The old iron tubes weighed 10,000 tons, cost $2,713,000, and took two seasons to erect. The new truss bridge weighs 22,000 tons, has cost between $1,300,000 and $1,400,000, and the time of construction was one year.
During his experience the writer has seen the rolling-load of bridges increase from 2000 to 4000 pounds per lineal foot of track, with an extra allowance for concentrated loads.
The modern high office building is an interesting example of the evolution of a high-viaduct pier. Such a pier of the required dimensions, strengthened by more columns strong enough to carry many floors, is the skeleton frame.
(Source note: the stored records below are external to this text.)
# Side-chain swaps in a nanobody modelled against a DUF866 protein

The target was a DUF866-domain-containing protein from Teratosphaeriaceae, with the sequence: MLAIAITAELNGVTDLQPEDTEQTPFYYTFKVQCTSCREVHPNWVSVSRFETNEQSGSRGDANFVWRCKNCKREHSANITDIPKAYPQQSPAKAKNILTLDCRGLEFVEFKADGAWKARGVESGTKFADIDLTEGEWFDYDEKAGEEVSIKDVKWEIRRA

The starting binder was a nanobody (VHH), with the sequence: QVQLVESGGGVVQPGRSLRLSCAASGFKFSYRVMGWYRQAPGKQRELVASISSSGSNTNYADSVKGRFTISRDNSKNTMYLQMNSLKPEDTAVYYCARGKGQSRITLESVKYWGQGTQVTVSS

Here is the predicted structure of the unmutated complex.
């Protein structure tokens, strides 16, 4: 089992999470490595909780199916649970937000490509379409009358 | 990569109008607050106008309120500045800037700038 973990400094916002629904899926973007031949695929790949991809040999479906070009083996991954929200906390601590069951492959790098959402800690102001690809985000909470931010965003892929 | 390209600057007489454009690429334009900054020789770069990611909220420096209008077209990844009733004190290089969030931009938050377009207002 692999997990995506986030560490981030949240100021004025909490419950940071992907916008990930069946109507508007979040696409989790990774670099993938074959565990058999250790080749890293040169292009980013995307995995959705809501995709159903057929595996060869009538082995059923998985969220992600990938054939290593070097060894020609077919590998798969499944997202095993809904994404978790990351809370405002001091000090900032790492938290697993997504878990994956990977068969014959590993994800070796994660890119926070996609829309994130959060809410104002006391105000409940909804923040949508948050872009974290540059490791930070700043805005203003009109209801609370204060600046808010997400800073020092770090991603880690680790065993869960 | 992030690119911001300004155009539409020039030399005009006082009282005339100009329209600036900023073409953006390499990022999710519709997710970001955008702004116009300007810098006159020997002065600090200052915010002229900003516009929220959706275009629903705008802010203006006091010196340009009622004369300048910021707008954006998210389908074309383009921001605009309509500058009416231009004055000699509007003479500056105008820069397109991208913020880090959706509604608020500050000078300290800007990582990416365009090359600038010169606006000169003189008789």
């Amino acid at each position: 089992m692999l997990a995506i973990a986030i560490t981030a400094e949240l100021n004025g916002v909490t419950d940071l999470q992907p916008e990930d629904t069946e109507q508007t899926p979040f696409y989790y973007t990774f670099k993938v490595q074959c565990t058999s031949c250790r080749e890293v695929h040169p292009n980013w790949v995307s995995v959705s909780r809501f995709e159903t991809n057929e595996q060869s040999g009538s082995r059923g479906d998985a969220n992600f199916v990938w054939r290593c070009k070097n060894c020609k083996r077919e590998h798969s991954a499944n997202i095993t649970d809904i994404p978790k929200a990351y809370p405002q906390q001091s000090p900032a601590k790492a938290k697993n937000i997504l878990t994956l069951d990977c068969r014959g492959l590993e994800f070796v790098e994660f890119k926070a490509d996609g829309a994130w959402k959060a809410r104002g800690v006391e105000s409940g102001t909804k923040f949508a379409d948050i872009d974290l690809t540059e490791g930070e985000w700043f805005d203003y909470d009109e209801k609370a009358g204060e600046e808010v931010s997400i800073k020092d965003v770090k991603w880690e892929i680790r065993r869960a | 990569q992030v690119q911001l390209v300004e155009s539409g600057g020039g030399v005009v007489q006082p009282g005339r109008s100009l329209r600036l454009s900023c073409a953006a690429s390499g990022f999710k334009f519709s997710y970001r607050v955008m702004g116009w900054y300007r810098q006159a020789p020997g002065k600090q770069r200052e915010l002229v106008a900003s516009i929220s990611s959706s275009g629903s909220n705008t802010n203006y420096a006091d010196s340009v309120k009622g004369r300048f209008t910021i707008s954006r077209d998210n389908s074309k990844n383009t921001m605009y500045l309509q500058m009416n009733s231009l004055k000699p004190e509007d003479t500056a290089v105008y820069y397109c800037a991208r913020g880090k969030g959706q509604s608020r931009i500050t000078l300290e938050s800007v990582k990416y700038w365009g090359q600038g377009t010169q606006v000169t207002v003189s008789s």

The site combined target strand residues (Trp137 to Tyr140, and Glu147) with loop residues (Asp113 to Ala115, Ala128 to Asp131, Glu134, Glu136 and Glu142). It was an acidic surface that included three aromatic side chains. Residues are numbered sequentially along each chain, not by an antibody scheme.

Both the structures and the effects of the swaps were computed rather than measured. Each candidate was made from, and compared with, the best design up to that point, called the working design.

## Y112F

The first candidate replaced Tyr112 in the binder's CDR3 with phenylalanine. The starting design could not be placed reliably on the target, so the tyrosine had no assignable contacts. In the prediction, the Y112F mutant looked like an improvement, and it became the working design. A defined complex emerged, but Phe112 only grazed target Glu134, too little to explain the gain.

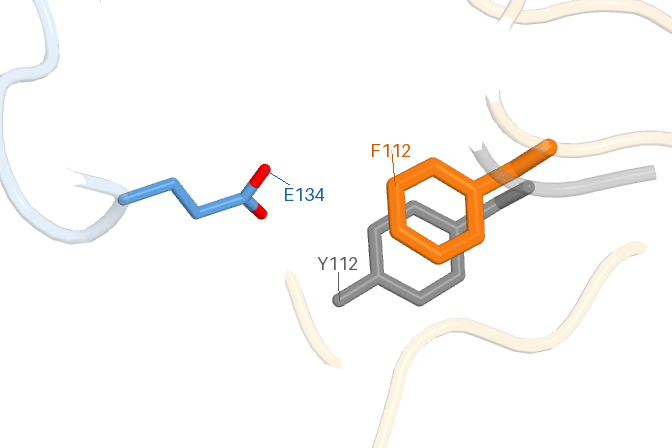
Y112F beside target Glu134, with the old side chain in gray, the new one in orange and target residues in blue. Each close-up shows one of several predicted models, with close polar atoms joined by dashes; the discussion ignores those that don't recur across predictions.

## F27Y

Enclose the sides with brick, stone, or terra-cotta, add windows, and doors, and elevators, and it is complete.
Fortunately for the stability of these high buildings, the effect of wind pressures had been studied in this country in the designs of the Kinzua, Pecos, and other high viaducts.
All this had been thoroughly worked out and known to our engineers before the fall of the Tay Bridge in Scotland. That disastrous event led to very careful experiments on wind pressures by Sir Benjamin Baker, the very eminent engineer of the Forth Bridge. His experiments showed that a wind gauge of 300 square feet area showed a maximum pressure of thirty-five pounds per square foot, while a small one of one foot and a half square area registered gusts of forty-one pounds per square foot.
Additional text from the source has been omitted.